— Task requirements —
Where a line in the records below includes "helix", pull that line out.

— Data for this exercise —
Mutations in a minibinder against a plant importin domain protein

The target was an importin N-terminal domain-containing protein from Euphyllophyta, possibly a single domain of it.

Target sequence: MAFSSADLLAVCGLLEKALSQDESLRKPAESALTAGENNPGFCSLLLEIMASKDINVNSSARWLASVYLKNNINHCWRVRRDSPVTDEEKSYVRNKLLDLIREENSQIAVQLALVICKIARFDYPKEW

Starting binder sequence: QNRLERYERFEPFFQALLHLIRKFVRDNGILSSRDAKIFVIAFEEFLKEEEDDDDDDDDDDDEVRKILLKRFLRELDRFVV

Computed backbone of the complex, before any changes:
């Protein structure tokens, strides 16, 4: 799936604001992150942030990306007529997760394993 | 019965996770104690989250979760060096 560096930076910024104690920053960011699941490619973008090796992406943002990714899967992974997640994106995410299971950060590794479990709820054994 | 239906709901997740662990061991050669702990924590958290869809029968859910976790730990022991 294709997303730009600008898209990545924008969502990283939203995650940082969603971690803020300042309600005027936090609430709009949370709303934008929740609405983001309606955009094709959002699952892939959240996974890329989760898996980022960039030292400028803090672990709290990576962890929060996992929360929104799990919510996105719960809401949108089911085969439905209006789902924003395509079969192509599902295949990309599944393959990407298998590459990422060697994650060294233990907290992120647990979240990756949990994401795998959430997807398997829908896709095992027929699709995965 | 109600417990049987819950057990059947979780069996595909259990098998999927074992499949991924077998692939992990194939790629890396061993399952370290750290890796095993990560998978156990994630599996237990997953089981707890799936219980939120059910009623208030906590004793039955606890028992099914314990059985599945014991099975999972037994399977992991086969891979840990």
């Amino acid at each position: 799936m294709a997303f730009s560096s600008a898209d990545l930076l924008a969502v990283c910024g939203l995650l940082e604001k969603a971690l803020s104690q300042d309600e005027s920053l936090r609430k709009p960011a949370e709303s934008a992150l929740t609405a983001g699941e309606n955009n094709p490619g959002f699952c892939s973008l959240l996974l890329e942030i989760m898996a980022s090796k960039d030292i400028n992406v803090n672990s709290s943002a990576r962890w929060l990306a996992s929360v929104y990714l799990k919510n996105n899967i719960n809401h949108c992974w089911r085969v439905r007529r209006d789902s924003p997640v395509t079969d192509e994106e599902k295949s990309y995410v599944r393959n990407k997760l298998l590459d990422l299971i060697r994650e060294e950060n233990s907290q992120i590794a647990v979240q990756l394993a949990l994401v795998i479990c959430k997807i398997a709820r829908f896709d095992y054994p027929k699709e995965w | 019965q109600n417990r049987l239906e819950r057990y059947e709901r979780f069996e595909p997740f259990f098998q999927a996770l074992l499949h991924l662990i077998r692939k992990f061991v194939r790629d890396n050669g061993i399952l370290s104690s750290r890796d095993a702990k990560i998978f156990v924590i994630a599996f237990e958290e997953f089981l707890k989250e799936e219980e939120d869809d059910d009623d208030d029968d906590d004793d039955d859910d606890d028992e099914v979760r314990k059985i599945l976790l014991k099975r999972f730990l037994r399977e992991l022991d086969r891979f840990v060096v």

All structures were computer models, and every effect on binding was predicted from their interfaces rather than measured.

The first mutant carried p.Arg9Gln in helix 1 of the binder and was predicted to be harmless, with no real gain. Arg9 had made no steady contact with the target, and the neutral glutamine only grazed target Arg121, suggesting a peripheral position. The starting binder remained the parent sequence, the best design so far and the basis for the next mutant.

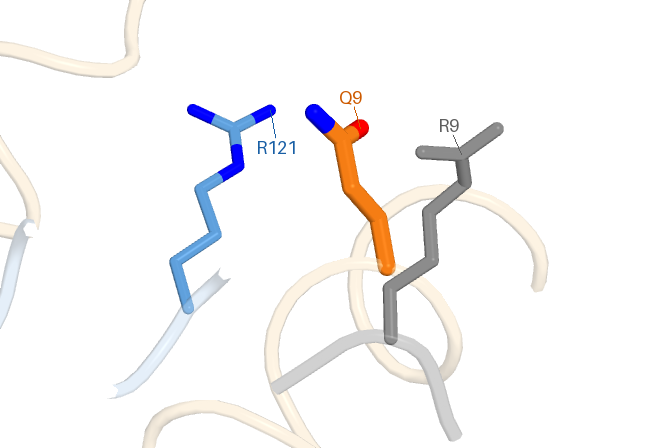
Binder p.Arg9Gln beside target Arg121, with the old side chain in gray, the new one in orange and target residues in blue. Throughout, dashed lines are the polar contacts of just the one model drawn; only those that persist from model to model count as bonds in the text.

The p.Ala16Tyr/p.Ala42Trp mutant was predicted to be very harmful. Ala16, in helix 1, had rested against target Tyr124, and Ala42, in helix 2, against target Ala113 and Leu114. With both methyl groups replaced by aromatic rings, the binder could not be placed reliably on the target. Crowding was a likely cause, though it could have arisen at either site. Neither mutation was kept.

— Task solution —
The first mutant carried p.Arg9Gln in helix 1 of the binder and was predicted to be harmless, with no real gain. Arg9 had made no steady contact with the target, and the neutral glutamine only grazed target Arg121, suggesting a peripheral position. The starting binder remained the parent sequence, the best design so far and the basis for the next mutant.
The p.Ala16Tyr/p.Ala42Trp mutant was predicted to be very harmful. Ala16, in helix 1, had rested against target Tyr124, and Ala42, in helix 2, against target Ala113 and Leu114. With both methyl groups replaced by aromatic rings, the binder could not be placed reliably on the target. Crowding was a likely cause, though it could have arisen at either site. Neither mutation was kept.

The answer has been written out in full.